Hi Greg, and welcome to the forum! :slight_smile:

Short answer: No, not yet

Currently the common solution is to have a separate identity service/provider, such as CoreOS Dex, or an Identity Server instance, or some other solution, that issues a JWT bearer token on successful login. This token, stored in a cookie, is then used to authenticate towards a Resgate auth service. But as you say, that identity service is a dedicated web service.

That said, there are ideas for having Resgate setting cookies, but we’ve yet to decide what sort of implementation would be best.

Proposed header response

One idea (the main one at the moment) is to extend the RES Service Protocol’s Auth Request to allow a header response (instead of a result response or resource response).

This header response would only be recognized when returned from a headerAuth request, and the headers would be set set in the response to the client’s HTTP (or WS) request. So in addition, the headerAuth configuration would be extended to be used for both HTTP and WS connections, and not just HTTP (RESTful) ones.

This would allow the service configured in the headerAuth field to set cookies, and other headers, if needed.

Not sure that would cover your use case though. You’d probably want to be able to set the cookies from a RESTful POST login request?

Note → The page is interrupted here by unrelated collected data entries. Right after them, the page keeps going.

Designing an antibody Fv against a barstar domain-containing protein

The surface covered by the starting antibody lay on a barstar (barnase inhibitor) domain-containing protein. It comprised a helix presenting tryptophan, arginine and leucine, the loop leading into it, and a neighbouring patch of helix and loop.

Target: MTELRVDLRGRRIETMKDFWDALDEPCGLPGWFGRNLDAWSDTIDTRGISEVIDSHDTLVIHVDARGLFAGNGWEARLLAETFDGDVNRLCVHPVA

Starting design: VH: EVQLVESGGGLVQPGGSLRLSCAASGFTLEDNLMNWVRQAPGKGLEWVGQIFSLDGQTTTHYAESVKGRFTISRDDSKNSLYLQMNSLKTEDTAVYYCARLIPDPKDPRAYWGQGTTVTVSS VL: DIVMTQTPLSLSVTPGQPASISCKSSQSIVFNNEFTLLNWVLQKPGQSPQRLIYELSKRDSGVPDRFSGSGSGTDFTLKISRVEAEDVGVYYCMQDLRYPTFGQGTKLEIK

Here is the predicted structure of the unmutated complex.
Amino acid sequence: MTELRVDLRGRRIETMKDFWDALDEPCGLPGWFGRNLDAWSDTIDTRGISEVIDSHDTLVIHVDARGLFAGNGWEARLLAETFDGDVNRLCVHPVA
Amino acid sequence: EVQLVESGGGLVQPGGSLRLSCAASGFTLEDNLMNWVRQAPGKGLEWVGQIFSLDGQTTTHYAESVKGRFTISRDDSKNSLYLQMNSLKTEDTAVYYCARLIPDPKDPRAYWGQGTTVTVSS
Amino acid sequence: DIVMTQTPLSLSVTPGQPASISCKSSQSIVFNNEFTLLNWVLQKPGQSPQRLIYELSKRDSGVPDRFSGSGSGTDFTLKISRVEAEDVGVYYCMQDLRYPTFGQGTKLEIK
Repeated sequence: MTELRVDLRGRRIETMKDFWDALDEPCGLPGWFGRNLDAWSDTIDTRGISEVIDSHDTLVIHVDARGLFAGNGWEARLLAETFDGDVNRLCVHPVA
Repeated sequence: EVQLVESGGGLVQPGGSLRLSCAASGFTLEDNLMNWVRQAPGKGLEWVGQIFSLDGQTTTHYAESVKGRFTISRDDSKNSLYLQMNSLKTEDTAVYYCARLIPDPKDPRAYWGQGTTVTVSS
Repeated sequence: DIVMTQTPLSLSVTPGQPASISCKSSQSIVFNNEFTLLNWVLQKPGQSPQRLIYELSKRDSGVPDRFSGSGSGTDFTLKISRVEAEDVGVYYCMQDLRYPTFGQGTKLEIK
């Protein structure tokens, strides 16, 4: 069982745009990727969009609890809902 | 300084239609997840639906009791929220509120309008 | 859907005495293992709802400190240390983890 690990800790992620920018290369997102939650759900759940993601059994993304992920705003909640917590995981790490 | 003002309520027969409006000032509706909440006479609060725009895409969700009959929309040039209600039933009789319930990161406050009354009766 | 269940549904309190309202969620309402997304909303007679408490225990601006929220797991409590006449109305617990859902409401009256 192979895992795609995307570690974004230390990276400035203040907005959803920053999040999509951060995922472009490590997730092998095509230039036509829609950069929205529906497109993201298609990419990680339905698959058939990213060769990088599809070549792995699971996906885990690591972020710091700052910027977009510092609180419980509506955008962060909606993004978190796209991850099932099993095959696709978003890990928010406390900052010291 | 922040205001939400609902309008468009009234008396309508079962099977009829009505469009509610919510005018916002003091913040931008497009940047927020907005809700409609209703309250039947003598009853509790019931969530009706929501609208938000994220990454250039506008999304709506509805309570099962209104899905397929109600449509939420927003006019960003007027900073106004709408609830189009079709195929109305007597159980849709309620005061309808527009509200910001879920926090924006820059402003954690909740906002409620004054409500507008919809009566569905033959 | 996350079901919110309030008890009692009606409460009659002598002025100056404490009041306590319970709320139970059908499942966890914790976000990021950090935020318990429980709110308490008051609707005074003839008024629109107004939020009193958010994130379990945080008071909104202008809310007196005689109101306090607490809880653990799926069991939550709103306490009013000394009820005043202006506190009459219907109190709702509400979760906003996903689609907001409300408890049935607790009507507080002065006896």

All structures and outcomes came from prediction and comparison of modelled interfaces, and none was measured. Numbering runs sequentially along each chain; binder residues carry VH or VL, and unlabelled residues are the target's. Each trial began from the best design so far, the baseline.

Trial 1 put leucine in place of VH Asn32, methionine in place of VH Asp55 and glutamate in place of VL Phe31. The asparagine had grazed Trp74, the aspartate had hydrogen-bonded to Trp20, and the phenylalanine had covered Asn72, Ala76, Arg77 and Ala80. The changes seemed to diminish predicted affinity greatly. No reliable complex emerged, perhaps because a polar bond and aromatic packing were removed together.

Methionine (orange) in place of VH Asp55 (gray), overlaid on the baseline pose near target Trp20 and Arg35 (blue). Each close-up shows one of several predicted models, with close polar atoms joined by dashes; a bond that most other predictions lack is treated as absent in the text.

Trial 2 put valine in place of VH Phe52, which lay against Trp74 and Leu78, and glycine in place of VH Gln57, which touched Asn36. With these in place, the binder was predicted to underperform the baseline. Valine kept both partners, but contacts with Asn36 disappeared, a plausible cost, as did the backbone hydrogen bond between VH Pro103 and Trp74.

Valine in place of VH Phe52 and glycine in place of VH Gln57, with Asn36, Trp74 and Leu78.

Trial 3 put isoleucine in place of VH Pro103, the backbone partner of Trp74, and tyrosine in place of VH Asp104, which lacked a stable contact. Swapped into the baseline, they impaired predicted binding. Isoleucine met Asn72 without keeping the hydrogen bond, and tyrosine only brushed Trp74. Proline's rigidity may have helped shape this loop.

The more feedback I get, the better a choice I can make :grin:

Best regards,
Samuel

Howdy, I’m happy to be here.

Thank you for your work on Resgate, it seems like a really great protocol so far, I’m starting to think it should be a staple for anyone working with micro services and event based systems. I’ve learned a lot in the short time I’ve been playing with it.

I’ve seen many poorly designed systems masquerading as event based, micro service architectures. It’s refreshing to see a protocol that encourages better design.

Regarding the cookies, it sounds like your idea should do the trick. It seems like a natural fit for the protocol.

I’ve been playing around with the session resume example; setting the relogin key in localstorage makes me cringe because of the security implications. If resgate could simply handle setting the cookies and set one of them with the http only flag that would be ideal especially if it could cover both RESTful and the websocket.

I’d love to be able to tell the auth service to set the relogin token as an http only cookie and handle that with auth requests.

Glad to hear :slight_smile:

True, using local storage would be dangerous if someone succeeds with an XSS attack. There are counter measures that can be added to make it more secure, but it is still a vulnerability. httpOnly cookies are more secure, but since they can only be set when establishing the WebSocket connection, not afterwards, they will never be used for password logins done over WebSocket in a call request.

So, the initial login (be it password, oauth2, or something else) would still have to be over HTTP(s). And for now, it would be a separate web service.

But the mentioned header response proposal could solve this.
I will spend some more time considering it, to see if there are other caveats to the idea. It shouldn’t take much effort to implement, and it would be backwards compatible with older services and clients. So, it is mainly about having thought it through.

Mmm, and I should consider re-writing that sessions article.